Surely one of the most intense rainfall events in recent Virginia history was the downpour that destroyed much of Nelson County as the remnants of Hurricane Camille passed in 1969. There was no official rain gauge at that location, and the estimates of 20 plus inches of localized rain that night are merely that – estimates. The modern doppler weather radars didn’t exist then.

Those radars have now provided about three decades of reliable measurements on rainfall intensity. More data, and perhaps those claims can be sustained in future years. But the claims in the Mercury article are anecdotal or rely on one (Norfolk) or only some (see below) of the official measurements in the state.

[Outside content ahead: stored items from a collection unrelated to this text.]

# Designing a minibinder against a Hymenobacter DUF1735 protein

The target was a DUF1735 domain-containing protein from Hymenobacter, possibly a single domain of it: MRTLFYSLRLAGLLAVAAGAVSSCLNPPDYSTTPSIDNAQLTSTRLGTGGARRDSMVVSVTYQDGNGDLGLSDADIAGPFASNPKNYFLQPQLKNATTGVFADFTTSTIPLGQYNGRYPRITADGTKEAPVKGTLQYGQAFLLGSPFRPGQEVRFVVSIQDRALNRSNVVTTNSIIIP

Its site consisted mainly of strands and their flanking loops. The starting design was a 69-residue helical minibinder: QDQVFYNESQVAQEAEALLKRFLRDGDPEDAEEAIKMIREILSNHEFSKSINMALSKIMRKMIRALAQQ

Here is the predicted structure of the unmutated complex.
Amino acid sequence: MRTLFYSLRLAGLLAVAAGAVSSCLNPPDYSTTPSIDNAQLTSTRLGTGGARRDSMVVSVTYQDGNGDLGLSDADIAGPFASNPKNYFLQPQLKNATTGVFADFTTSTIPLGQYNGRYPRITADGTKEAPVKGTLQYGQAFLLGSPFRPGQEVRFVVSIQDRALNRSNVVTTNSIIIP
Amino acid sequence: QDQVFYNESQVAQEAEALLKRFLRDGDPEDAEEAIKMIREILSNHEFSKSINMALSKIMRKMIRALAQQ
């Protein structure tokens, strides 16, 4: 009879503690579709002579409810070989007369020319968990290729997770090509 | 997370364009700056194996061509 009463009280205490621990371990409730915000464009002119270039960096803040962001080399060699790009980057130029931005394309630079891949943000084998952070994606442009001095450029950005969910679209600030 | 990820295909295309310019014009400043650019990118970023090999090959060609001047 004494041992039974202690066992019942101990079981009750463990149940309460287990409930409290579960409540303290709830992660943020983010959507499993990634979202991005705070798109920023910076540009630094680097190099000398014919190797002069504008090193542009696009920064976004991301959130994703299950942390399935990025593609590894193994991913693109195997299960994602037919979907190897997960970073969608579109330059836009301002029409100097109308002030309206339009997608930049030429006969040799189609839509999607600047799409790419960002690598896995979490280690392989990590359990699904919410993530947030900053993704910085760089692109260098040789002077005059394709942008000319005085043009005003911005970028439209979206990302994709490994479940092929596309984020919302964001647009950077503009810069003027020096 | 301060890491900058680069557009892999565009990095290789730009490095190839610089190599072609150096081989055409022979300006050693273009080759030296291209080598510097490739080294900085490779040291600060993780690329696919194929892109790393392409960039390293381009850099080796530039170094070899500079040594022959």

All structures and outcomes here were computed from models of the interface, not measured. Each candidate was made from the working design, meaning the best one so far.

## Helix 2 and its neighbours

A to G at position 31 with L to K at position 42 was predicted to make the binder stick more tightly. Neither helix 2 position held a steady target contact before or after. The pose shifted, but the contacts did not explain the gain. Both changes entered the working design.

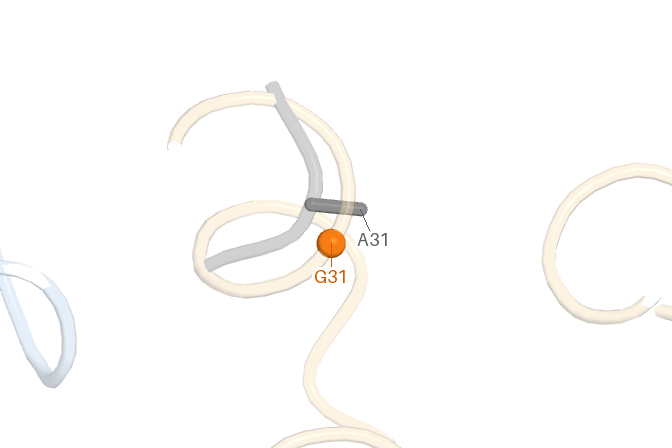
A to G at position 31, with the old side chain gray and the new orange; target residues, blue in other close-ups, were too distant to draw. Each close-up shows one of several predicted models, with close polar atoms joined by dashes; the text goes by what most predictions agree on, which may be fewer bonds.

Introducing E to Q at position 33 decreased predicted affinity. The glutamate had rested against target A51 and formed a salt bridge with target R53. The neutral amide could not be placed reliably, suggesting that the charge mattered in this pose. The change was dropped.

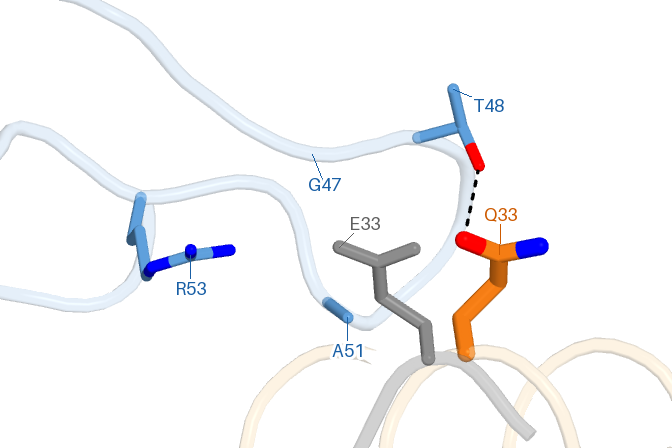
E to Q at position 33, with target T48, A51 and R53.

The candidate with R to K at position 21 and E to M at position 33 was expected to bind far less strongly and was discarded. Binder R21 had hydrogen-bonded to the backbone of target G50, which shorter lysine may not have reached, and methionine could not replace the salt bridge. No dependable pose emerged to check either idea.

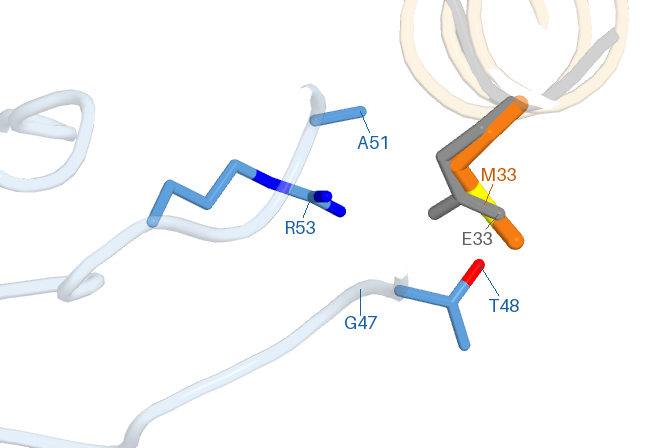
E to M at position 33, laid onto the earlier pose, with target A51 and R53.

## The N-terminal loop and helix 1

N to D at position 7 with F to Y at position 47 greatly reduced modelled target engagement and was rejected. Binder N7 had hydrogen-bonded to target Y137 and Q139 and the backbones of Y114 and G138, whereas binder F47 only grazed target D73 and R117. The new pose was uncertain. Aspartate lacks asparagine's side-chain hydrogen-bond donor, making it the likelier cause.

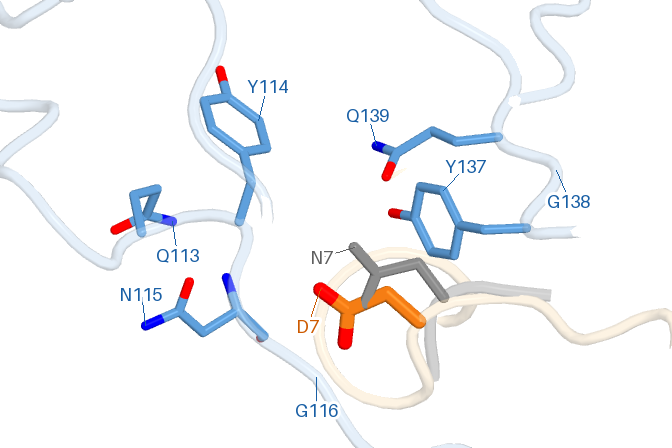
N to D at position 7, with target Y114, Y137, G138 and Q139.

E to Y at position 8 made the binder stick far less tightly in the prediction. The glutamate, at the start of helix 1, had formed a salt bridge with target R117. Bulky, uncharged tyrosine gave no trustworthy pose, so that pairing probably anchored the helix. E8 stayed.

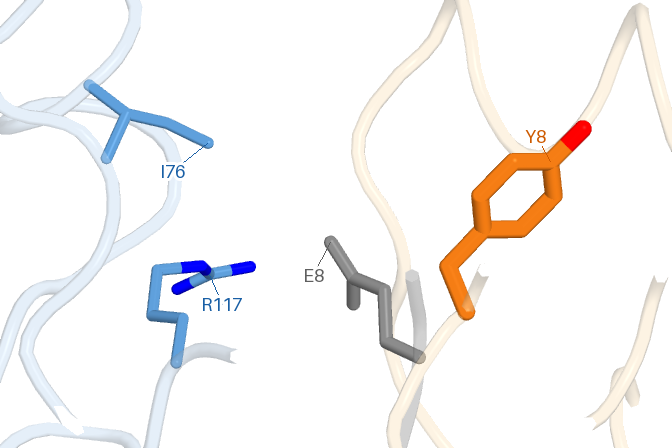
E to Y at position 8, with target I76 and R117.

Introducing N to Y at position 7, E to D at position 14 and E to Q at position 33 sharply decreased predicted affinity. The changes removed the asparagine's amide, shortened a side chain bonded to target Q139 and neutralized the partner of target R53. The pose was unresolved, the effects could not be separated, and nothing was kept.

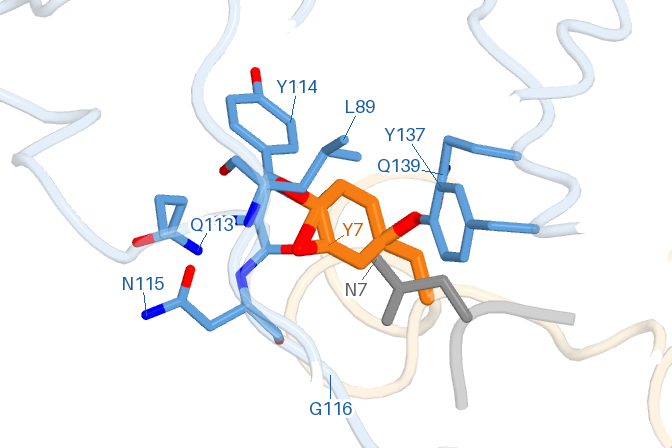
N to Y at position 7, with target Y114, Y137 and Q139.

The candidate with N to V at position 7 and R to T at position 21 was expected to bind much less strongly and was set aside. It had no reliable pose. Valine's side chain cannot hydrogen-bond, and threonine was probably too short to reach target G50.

How many other times have outlier events such as an isolated cloudburst evaded official measurement? Or areas of drought? Certainly it happened far more often a century ago than now. Comparing rainfall now with the records of 100 or 125 years ago is simply not valid. Even if you did have 100 years of hard state-wide data, would that truly provide a definition of “normal”?

Decades ago, expensive flood control projects have been installed in Richmond and the small industrial city of Buena Vista. Wouldn’t that indicate this is not a new concern? How often are they used? Is that pace accelerating? The absence of that evidence proves nothing but does raise questions.

To bolster its claims of coming monsoons, the Mercury cited a study that used data from 43 weather stations and found evidence of more rainfall and rainfall that was more frequently intense. The authors looked at 1947 to 2016 because when they looked at 1987 to 2016, “due to the heterogeneity in precipitation and limited statistical significance, these results are not shown.” Translation: For the most recent 30 years, nothing statistically significant was found. This, too, is contrary to the Mercury’s thesis.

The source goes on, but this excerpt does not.